Start of Block
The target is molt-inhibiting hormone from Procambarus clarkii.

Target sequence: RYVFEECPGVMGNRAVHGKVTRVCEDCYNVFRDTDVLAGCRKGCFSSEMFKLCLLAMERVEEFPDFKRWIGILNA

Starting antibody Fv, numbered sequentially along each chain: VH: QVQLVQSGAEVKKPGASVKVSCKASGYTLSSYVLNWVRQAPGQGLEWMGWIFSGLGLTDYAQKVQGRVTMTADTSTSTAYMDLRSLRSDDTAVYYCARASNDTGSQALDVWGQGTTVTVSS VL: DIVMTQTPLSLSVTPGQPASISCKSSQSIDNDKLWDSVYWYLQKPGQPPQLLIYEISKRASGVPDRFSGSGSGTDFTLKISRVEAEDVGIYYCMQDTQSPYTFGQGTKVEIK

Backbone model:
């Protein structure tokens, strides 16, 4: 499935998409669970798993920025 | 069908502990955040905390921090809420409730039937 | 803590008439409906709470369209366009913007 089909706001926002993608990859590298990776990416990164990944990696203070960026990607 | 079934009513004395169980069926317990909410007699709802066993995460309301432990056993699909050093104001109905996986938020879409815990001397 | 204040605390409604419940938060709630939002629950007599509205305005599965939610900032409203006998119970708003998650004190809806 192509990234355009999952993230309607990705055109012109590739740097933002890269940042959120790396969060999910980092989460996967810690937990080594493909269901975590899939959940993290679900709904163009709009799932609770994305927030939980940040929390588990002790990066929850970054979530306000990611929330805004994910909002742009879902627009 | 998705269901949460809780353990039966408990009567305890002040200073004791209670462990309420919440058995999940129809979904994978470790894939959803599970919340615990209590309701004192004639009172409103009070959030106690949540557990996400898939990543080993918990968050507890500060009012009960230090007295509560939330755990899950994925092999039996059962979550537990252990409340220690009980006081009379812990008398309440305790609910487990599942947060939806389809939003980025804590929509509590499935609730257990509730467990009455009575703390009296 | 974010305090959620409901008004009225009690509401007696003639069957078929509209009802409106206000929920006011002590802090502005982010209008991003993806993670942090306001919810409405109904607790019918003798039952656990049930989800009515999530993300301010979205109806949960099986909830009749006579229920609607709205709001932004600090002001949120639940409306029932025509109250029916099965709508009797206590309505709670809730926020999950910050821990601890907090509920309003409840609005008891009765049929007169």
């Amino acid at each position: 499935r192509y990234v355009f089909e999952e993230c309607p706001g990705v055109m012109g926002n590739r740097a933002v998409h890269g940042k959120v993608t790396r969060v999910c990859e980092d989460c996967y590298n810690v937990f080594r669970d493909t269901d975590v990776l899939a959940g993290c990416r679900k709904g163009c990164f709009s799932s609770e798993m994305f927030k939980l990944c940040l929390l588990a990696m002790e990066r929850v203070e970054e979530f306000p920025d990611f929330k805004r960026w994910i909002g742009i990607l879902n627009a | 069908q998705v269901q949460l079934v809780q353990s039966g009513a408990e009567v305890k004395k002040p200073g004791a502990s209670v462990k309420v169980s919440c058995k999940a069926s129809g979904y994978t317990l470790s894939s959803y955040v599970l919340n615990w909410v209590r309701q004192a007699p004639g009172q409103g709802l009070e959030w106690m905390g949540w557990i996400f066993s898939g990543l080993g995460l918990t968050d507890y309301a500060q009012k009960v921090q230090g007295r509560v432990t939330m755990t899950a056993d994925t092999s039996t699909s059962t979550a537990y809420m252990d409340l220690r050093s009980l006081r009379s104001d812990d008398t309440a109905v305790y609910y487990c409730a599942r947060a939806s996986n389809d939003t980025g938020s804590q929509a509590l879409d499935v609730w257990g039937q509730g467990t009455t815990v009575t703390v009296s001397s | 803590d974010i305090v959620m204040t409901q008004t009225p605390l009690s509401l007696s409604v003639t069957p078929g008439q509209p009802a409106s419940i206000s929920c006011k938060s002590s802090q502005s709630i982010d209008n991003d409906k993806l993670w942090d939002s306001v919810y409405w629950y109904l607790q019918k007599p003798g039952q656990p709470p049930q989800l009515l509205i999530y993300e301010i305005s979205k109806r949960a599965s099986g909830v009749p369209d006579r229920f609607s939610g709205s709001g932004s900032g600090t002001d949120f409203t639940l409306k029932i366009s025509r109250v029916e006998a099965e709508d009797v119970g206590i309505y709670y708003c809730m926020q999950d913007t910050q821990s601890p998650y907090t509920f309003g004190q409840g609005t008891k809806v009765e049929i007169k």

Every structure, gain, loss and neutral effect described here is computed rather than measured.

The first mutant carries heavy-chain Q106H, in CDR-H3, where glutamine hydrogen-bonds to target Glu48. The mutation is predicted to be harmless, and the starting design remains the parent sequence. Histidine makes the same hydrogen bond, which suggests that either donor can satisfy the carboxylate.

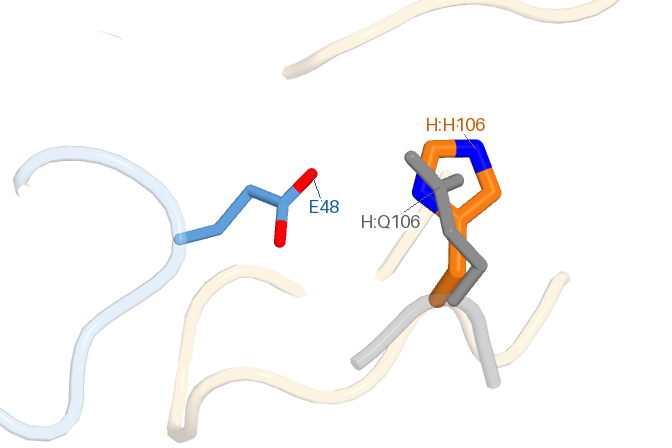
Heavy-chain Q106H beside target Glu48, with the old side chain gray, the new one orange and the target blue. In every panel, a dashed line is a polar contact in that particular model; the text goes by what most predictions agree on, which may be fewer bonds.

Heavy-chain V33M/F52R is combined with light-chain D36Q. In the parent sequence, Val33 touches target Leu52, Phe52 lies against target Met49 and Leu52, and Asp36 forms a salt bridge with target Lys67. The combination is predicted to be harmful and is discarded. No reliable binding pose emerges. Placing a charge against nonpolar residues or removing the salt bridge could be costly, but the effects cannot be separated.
End of Block
[EXERCISE BRIEF]
Please keep the pictures out and reproduce the records above exactly.

[EXERCISE RESPONSE]
The target is molt-inhibiting hormone from Procambarus clarkii.

Target sequence: RYVFEECPGVMGNRAVHGKVTRVCEDCYNVFRDTDVLAGCRKGCFSSEMFKLCLLAMERVEEFPDFKRWIGILNA

Starting antibody Fv, numbered sequentially along each chain: VH: QVQLVQSGAEVKKPGASVKVSCKASGYTLSSYVLNWVRQAPGQGLEWMGWIFSGLGLTDYAQKVQGRVTMTADTSTSTAYMDLRSLRSDDTAVYYCARASNDTGSQALDVWGQGTTVTVSS VL: DIVMTQTPLSLSVTPGQPASISCKSSQSIDNDKLWDSVYWYLQKPGQPPQLLIYEISKRASGVPDRFSGSGSGTDFTLKISRVEAEDVGIYYCMQDTQSPYTFGQGTKVEIK

Backbone model:
């Protein structure tokens, strides 16, 4: 499935998409669970798993920025 | 069908502990955040905390921090809420409730039937 | 803590008439409906709470369209366009913007 089909706001926002993608990859590298990776990416990164990944990696203070960026990607 | 079934009513004395169980069926317990909410007699709802066993995460309301432990056993699909050093104001109905996986938020879409815990001397 | 204040605390409604419940938060709630939002629950007599509205305005599965939610900032409203006998119970708003998650004190809806 192509990234355009999952993230309607990705055109012109590739740097933002890269940042959120790396969060999910980092989460996967810690937990080594493909269901975590899939959940993290679900709904163009709009799932609770994305927030939980940040929390588990002790990066929850970054979530306000990611929330805004994910909002742009879902627009 | 998705269901949460809780353990039966408990009567305890002040200073004791209670462990309420919440058995999940129809979904994978470790894939959803599970919340615990209590309701004192004639009172409103009070959030106690949540557990996400898939990543080993918990968050507890500060009012009960230090007295509560939330755990899950994925092999039996059962979550537990252990409340220690009980006081009379812990008398309440305790609910487990599942947060939806389809939003980025804590929509509590499935609730257990509730467990009455009575703390009296 | 974010305090959620409901008004009225009690509401007696003639069957078929509209009802409106206000929920006011002590802090502005982010209008991003993806993670942090306001919810409405109904607790019918003798039952656990049930989800009515999530993300301010979205109806949960099986909830009749006579229920609607709205709001932004600090002001949120639940409306029932025509109250029916099965709508009797206590309505709670809730926020999950910050821990601890907090509920309003409840609005008891009765049929007169």
């Amino acid at each position: 499935r192509y990234v355009f089909e999952e993230c309607p706001g990705v055109m012109g926002n590739r740097a933002v998409h890269g940042k959120v993608t790396r969060v999910c990859e980092d989460c996967y590298n810690v937990f080594r669970d493909t269901d975590v990776l899939a959940g993290c990416r679900k709904g163009c990164f709009s799932s609770e798993m994305f927030k939980l990944c940040l929390l588990a990696m002790e990066r929850v203070e970054e979530f306000p920025d990611f929330k805004r960026w994910i909002g742009i990607l879902n627009a | 069908q998705v269901q949460l079934v809780q353990s039966g009513a408990e009567v305890k004395k002040p200073g004791a502990s209670v462990k309420v169980s919440c058995k999940a069926s129809g979904y994978t317990l470790s894939s959803y955040v599970l919340n615990w909410v209590r309701q004192a007699p004639g009172q409103g709802l009070e959030w106690m905390g949540w557990i996400f066993s898939g990543l080993g995460l918990t968050d507890y309301a500060q009012k009960v921090q230090g007295r509560v432990t939330m755990t899950a056993d994925t092999s039996t699909s059962t979550a537990y809420m252990d409340l220690r050093s009980l006081r009379s104001d812990d008398t309440a109905v305790y609910y487990c409730a599942r947060a939806s996986n389809d939003t980025g938020s804590q929509a509590l879409d499935v609730w257990g039937q509730g467990t009455t815990v009575t703390v009296s001397s | 803590d974010i305090v959620m204040t409901q008004t009225p605390l009690s509401l007696s409604v003639t069957p078929g008439q509209p009802a409106s419940i206000s929920c006011k938060s002590s802090q502005s709630i982010d209008n991003d409906k993806l993670w942090d939002s306001v919810y409405w629950y109904l607790q019918k007599p003798g039952q656990p709470p049930q989800l009515l509205i999530y993300e301010i305005s979205k109806r949960a599965s099986g909830v009749p369209d006579r229920f609607s939610g709205s709001g932004s900032g600090t002001d949120f409203t639940l409306k029932i366009s025509r109250v029916e006998a099965e709508d009797v119970g206590i309505y709670y708003c809730m926020q999950d913007t910050q821990s601890p998650y907090t509920f309003g004190q409840g609005t008891k809806v009765e049929i007169k």

Every structure, gain, loss and neutral effect described here is computed rather than measured.

The first mutant carries heavy-chain Q106H, in CDR-H3, where glutamine hydrogen-bonds to target Glu48. The mutation is predicted to be harmless, and the starting design remains the parent sequence. Histidine makes the same hydrogen bond, which suggests that either donor can satisfy the carboxylate.

Heavy-chain Q106H beside target Glu48, with the old side chain gray, the new one orange and the target blue. In every panel, a dashed line is a polar contact in that particular model; the text goes by what most predictions agree on, which may be fewer bonds.

Heavy-chain V33M/F52R is combined with light-chain D36Q. In the parent sequence, Val33 touches target Leu52, Phe52 lies against target Met49 and Leu52, and Asp36 forms a salt bridge with target Lys67. The combination is predicted to be harmful and is discarded. No reliable binding pose emerges. Placing a charge against nonpolar residues or removing the salt bridge could be costly, but the effects cannot be separated.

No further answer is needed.